▶ _WHAT THE EXERCISE ASKS_:
From the listing below, copy each line that contains the word "aromatic".

▶ _MATERIAL SHOWN_:
━━━━━━━━━━━━━━━━━━━━

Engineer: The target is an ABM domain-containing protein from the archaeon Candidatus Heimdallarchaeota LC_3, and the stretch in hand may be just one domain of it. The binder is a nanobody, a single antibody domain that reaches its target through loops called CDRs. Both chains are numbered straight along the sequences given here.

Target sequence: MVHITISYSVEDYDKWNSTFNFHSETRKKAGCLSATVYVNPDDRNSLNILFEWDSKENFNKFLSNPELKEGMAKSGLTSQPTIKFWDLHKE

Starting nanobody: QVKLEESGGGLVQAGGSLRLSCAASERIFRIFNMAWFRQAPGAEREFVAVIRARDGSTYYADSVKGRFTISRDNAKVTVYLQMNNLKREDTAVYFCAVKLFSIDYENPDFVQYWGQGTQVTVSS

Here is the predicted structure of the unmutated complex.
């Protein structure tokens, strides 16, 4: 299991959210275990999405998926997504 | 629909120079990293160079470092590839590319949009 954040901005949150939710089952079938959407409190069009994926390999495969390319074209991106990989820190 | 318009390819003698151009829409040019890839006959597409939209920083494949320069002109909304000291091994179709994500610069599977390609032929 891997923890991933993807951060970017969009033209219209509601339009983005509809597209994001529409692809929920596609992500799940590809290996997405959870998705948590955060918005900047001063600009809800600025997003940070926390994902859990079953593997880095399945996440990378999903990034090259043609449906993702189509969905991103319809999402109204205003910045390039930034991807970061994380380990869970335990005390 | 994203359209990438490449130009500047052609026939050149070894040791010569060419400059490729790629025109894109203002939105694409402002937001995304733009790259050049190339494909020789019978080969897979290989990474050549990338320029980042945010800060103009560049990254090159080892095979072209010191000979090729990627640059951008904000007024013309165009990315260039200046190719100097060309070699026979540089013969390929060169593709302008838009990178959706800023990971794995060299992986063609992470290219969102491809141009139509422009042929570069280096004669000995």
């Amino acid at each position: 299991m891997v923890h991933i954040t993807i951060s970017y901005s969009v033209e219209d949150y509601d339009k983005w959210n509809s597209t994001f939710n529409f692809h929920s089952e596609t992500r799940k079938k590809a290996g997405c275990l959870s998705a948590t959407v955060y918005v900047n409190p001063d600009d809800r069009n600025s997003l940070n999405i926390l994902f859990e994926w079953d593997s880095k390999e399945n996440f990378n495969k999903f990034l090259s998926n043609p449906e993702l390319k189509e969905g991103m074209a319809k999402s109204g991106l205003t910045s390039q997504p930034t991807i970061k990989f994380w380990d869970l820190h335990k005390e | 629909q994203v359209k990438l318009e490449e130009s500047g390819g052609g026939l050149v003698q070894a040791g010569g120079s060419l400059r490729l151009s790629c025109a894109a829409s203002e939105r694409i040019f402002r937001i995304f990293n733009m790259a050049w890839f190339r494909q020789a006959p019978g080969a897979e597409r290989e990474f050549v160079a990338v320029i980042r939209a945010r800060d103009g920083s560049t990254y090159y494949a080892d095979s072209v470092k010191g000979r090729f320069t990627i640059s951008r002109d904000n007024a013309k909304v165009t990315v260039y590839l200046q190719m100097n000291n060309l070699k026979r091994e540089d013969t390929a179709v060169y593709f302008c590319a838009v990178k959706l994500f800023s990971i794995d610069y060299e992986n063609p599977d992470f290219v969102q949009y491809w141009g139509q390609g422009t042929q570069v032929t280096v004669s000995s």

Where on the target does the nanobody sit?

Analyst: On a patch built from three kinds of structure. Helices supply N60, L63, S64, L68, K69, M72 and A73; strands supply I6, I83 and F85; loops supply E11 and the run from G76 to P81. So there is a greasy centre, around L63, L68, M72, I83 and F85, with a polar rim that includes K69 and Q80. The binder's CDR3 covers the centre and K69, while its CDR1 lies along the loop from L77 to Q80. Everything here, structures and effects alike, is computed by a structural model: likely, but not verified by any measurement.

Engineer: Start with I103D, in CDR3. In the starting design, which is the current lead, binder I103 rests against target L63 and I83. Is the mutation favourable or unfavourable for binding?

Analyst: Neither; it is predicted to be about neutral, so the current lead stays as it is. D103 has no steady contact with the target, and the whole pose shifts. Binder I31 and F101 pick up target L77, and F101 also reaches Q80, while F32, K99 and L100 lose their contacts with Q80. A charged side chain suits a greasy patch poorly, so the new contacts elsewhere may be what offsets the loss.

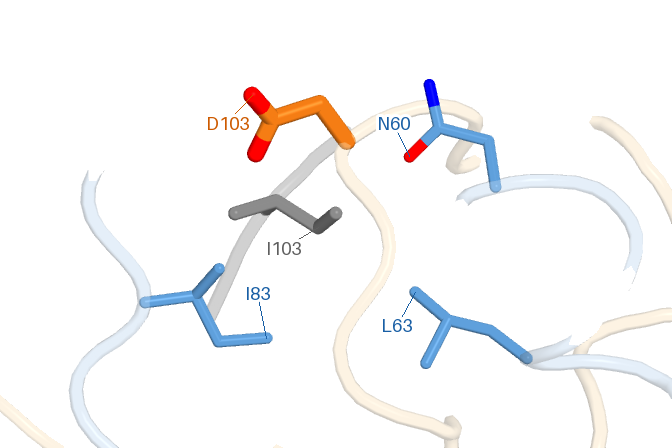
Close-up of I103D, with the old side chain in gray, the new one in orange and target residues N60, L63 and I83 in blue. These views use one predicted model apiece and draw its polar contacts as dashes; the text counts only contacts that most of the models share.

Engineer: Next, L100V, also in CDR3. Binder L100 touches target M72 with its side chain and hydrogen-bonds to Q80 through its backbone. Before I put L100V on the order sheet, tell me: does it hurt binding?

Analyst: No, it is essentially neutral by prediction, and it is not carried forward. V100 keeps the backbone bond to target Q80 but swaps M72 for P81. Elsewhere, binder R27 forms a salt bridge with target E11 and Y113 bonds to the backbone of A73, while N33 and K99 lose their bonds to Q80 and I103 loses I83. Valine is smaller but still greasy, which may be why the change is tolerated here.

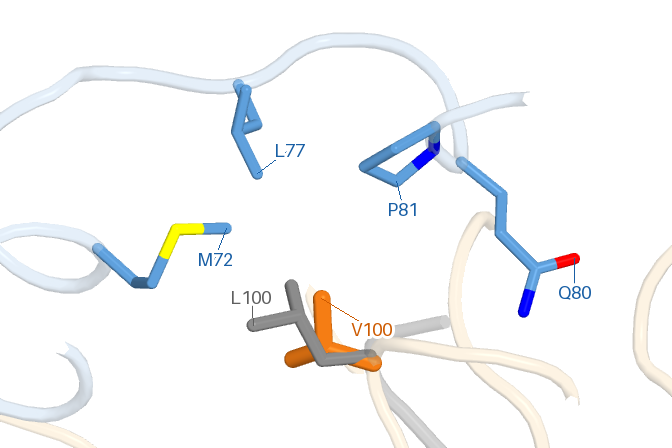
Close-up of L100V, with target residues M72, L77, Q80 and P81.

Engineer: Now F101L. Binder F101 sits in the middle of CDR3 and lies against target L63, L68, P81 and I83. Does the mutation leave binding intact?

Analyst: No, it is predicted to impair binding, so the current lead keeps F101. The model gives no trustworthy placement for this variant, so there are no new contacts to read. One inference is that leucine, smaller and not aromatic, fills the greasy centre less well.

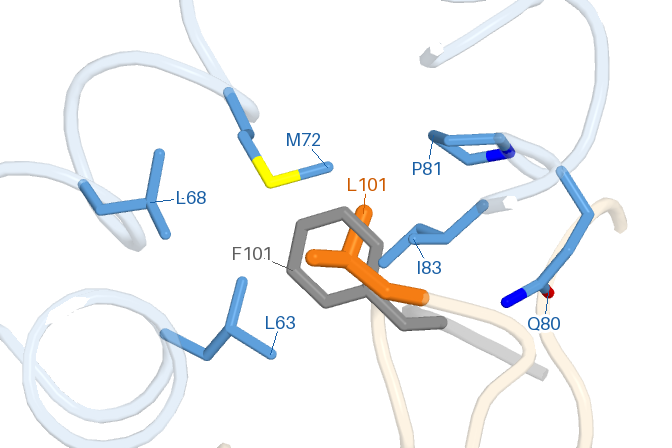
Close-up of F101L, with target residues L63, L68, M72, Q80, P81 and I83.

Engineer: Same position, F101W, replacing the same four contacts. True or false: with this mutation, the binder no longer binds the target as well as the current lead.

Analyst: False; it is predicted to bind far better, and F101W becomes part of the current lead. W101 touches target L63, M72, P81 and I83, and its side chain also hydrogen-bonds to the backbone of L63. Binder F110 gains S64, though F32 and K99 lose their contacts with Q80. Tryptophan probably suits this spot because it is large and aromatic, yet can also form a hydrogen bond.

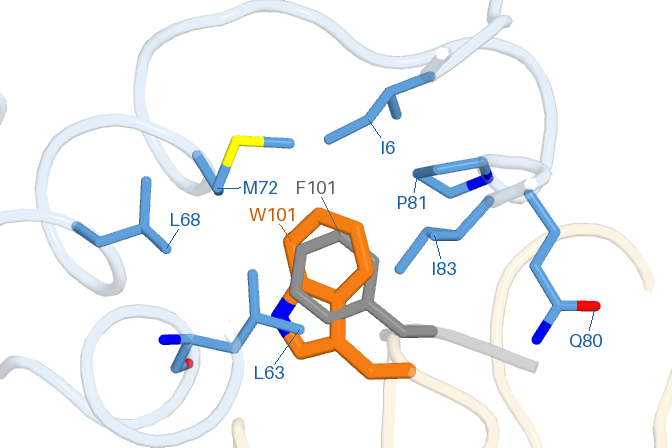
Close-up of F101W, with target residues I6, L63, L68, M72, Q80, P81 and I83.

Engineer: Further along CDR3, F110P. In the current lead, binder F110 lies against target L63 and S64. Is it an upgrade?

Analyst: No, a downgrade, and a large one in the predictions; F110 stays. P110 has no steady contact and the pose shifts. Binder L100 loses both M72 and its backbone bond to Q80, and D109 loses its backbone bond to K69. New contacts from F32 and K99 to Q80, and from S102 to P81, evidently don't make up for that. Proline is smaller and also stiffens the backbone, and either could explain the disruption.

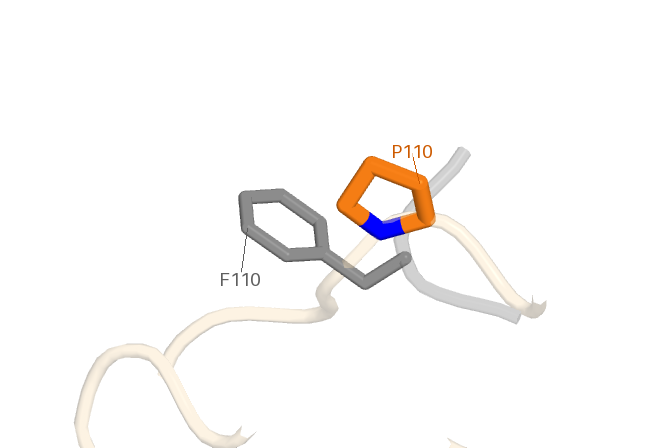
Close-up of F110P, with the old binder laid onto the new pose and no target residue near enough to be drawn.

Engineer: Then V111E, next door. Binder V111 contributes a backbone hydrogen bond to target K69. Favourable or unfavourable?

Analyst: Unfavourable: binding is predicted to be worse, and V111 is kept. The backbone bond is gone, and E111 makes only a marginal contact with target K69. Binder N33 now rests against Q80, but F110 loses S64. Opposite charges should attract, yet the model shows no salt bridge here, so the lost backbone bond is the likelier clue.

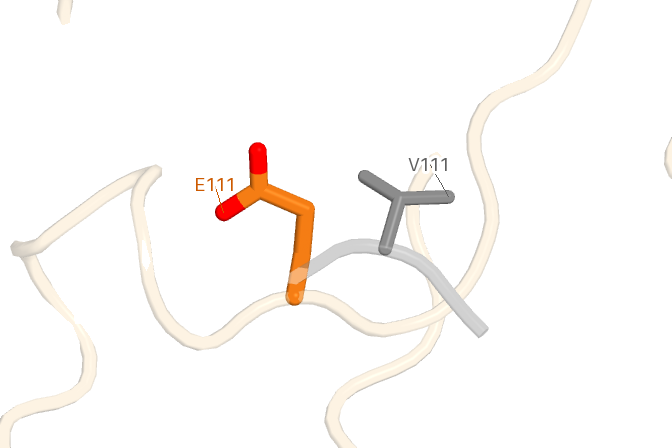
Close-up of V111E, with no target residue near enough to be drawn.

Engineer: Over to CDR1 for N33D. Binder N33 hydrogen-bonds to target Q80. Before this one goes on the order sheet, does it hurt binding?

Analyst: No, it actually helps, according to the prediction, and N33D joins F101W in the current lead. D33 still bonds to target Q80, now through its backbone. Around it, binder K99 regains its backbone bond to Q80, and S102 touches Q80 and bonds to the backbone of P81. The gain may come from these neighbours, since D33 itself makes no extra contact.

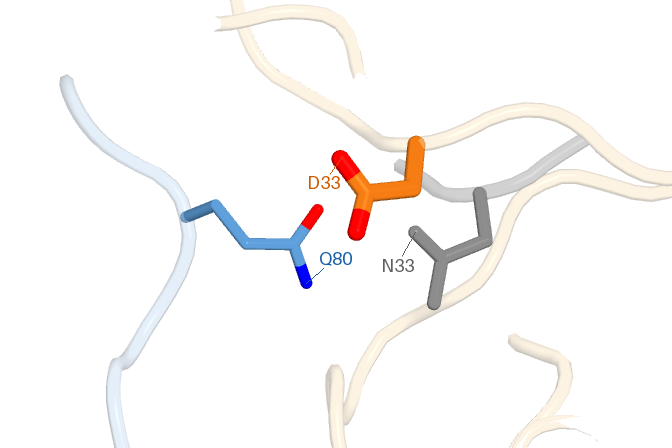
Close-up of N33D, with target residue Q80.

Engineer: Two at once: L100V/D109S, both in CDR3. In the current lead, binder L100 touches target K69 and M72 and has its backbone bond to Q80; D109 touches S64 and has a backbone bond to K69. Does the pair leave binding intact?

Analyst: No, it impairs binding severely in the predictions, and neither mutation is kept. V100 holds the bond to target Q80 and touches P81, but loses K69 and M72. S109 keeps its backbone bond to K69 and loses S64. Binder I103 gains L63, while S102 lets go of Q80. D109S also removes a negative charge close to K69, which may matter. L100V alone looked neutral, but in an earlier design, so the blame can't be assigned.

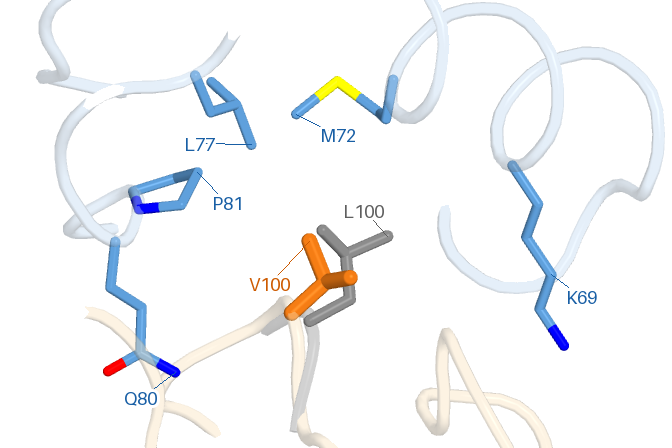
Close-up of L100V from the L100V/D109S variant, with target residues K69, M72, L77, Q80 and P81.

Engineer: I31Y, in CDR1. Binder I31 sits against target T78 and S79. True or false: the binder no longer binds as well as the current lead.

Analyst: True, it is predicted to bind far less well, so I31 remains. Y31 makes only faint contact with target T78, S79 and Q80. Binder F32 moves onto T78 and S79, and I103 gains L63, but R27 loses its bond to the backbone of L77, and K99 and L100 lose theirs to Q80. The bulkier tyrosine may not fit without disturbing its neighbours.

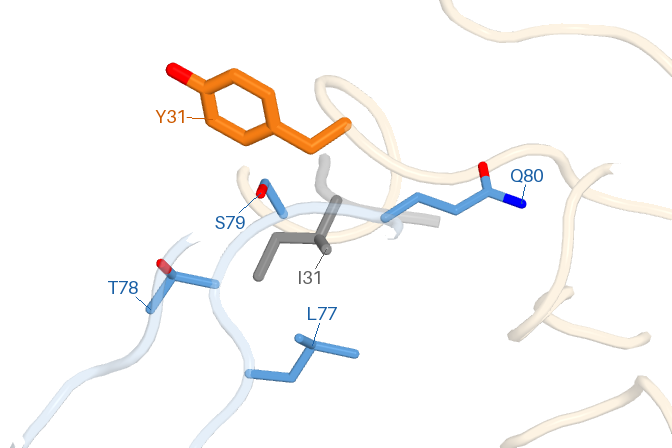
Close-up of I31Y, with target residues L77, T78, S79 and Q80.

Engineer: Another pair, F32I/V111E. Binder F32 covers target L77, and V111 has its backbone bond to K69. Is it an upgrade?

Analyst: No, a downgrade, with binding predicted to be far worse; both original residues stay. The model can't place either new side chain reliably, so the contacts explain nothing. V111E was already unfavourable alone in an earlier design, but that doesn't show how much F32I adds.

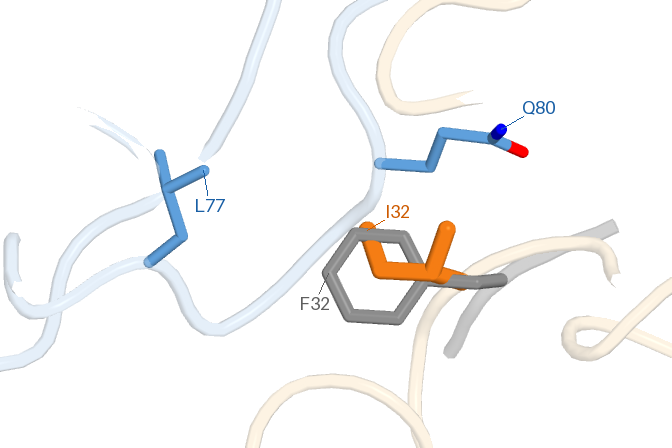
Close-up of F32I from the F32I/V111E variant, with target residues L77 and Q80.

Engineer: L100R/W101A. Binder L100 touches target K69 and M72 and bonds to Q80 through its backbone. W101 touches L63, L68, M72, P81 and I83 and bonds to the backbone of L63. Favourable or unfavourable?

━━━━━━━━━━━━━━━━━━━━

▶ _TASK OUTPUT_:
Analyst: No, it is predicted to impair binding, so the current lead keeps F101. The model gives no trustworthy placement for this variant, so there are no new contacts to read. One inference is that leucine, smaller and not aromatic, fills the greasy centre less well.
Analyst: False; it is predicted to bind far better, and F101W becomes part of the current lead. W101 touches target L63, M72, P81 and I83, and its side chain also hydrogen-bonds to the backbone of L63. Binder F110 gains S64, though F32 and K99 lose their contacts with Q80. Tryptophan probably suits this spot because it is large and aromatic, yet can also form a hydrogen bond.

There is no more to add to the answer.